Work request:
Copy the listing that follows exactly. Its pictures do not belong in the copy.

Data shown:

====

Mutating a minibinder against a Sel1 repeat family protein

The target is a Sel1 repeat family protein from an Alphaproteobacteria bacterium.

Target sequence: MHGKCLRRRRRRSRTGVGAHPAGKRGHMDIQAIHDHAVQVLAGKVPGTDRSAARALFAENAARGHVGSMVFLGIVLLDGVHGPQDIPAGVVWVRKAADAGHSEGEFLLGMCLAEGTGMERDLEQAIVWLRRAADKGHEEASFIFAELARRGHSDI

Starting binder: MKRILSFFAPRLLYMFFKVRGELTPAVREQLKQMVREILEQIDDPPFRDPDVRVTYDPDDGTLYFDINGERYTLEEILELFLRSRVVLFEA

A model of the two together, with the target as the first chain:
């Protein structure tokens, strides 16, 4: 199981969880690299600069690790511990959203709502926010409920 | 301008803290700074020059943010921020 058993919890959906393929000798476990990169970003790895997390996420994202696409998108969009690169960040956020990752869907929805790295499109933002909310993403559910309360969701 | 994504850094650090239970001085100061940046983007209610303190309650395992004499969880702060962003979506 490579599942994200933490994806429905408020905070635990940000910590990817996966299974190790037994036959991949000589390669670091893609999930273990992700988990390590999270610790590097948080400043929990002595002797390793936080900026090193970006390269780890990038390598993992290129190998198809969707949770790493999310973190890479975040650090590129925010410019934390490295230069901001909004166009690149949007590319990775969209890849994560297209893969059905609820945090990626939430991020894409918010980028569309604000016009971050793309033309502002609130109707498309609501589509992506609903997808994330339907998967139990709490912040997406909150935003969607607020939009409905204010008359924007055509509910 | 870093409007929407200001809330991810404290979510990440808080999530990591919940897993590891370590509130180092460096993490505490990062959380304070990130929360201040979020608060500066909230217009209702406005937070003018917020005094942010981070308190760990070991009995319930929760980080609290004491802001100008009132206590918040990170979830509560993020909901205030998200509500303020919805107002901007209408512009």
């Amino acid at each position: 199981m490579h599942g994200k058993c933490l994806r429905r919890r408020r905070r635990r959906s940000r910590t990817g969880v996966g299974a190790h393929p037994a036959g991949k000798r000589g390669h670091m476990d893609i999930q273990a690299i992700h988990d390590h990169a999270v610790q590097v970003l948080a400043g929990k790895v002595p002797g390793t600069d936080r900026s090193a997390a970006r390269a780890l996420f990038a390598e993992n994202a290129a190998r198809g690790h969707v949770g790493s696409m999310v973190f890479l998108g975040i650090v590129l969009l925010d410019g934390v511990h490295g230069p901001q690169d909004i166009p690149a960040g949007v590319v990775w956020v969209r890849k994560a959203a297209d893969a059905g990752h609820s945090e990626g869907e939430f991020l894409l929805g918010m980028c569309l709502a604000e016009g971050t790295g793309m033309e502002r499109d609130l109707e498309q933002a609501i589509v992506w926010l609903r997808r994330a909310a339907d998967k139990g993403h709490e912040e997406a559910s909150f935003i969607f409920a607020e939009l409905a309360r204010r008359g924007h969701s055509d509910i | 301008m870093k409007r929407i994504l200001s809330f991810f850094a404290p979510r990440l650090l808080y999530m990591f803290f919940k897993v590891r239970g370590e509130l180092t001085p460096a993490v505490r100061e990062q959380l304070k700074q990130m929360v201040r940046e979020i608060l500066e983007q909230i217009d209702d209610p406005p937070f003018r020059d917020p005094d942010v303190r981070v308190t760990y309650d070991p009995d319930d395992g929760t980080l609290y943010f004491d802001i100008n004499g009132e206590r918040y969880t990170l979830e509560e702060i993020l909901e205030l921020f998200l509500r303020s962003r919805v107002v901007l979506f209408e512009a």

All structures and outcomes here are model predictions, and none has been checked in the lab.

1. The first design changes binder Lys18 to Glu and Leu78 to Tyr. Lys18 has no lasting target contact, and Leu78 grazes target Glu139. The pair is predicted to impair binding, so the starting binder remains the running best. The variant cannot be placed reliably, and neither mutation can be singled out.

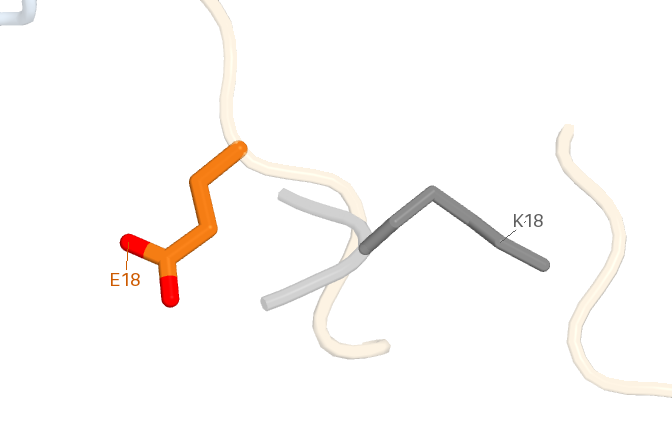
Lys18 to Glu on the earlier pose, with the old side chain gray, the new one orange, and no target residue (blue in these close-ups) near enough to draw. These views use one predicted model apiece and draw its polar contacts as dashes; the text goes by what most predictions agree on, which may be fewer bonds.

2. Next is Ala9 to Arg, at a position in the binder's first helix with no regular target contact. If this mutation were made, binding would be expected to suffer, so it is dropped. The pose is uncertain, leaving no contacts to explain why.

====

Written solution:
Mutating a minibinder against a Sel1 repeat family protein

The target is a Sel1 repeat family protein from an Alphaproteobacteria bacterium.

Target sequence: MHGKCLRRRRRRSRTGVGAHPAGKRGHMDIQAIHDHAVQVLAGKVPGTDRSAARALFAENAARGHVGSMVFLGIVLLDGVHGPQDIPAGVVWVRKAADAGHSEGEFLLGMCLAEGTGMERDLEQAIVWLRRAADKGHEEASFIFAELARRGHSDI

Starting binder: MKRILSFFAPRLLYMFFKVRGELTPAVREQLKQMVREILEQIDDPPFRDPDVRVTYDPDDGTLYFDINGERYTLEEILELFLRSRVVLFEA

A model of the two together, with the target as the first chain:
């Protein structure tokens, strides 16, 4: 199981969880690299600069690790511990959203709502926010409920 | 301008803290700074020059943010921020 058993919890959906393929000798476990990169970003790895997390996420994202696409998108969009690169960040956020990752869907929805790295499109933002909310993403559910309360969701 | 994504850094650090239970001085100061940046983007209610303190309650395992004499969880702060962003979506 490579599942994200933490994806429905408020905070635990940000910590990817996966299974190790037994036959991949000589390669670091893609999930273990992700988990390590999270610790590097948080400043929990002595002797390793936080900026090193970006390269780890990038390598993992290129190998198809969707949770790493999310973190890479975040650090590129925010410019934390490295230069901001909004166009690149949007590319990775969209890849994560297209893969059905609820945090990626939430991020894409918010980028569309604000016009971050793309033309502002609130109707498309609501589509992506609903997808994330339907998967139990709490912040997406909150935003969607607020939009409905204010008359924007055509509910 | 870093409007929407200001809330991810404290979510990440808080999530990591919940897993590891370590509130180092460096993490505490990062959380304070990130929360201040979020608060500066909230217009209702406005937070003018917020005094942010981070308190760990070991009995319930929760980080609290004491802001100008009132206590918040990170979830509560993020909901205030998200509500303020919805107002901007209408512009």
């Amino acid at each position: 199981m490579h599942g994200k058993c933490l994806r429905r919890r408020r905070r635990r959906s940000r910590t990817g969880v996966g299974a190790h393929p037994a036959g991949k000798r000589g390669h670091m476990d893609i999930q273990a690299i992700h988990d390590h990169a999270v610790q590097v970003l948080a400043g929990k790895v002595p002797g390793t600069d936080r900026s090193a997390a970006r390269a780890l996420f990038a390598e993992n994202a290129a190998r198809g690790h969707v949770g790493s696409m999310v973190f890479l998108g975040i650090v590129l969009l925010d410019g934390v511990h490295g230069p901001q690169d909004i166009p690149a960040g949007v590319v990775w956020v969209r890849k994560a959203a297209d893969a059905g990752h609820s945090e990626g869907e939430f991020l894409l929805g918010m980028c569309l709502a604000e016009g971050t790295g793309m033309e502002r499109d609130l109707e498309q933002a609501i589509v992506w926010l609903r997808r994330a909310a339907d998967k139990g993403h709490e912040e997406a559910s909150f935003i969607f409920a607020e939009l409905a309360r204010r008359g924007h969701s055509d509910i | 301008m870093k409007r929407i994504l200001s809330f991810f850094a404290p979510r990440l650090l808080y999530m990591f803290f919940k897993v590891r239970g370590e509130l180092t001085p460096a993490v505490r100061e990062q959380l304070k700074q990130m929360v201040r940046e979020i608060l500066e983007q909230i217009d209702d209610p406005p937070f003018r020059d917020p005094d942010v303190r981070v308190t760990y309650d070991p009995d319930d395992g929760t980080l609290y943010f004491d802001i100008n004499g009132e206590r918040y969880t990170l979830e509560e702060i993020l909901e205030l921020f998200l509500r303020s962003r919805v107002v901007l979506f209408e512009a």

All structures and outcomes here are model predictions, and none has been checked in the lab.

1. The first design changes binder Lys18 to Glu and Leu78 to Tyr. Lys18 has no lasting target contact, and Leu78 grazes target Glu139. The pair is predicted to impair binding, so the starting binder remains the running best. The variant cannot be placed reliably, and neither mutation can be singled out.

Lys18 to Glu on the earlier pose, with the old side chain gray, the new one orange, and no target residue (blue in these close-ups) near enough to draw. These views use one predicted model apiece and draw its polar contacts as dashes; the text goes by what most predictions agree on, which may be fewer bonds.

2. Next is Ala9 to Arg, at a position in the binder's first helix with no regular target contact. If this mutation were made, binding would be expected to suffer, so it is dropped. The pose is uncertain, leaving no contacts to explain why.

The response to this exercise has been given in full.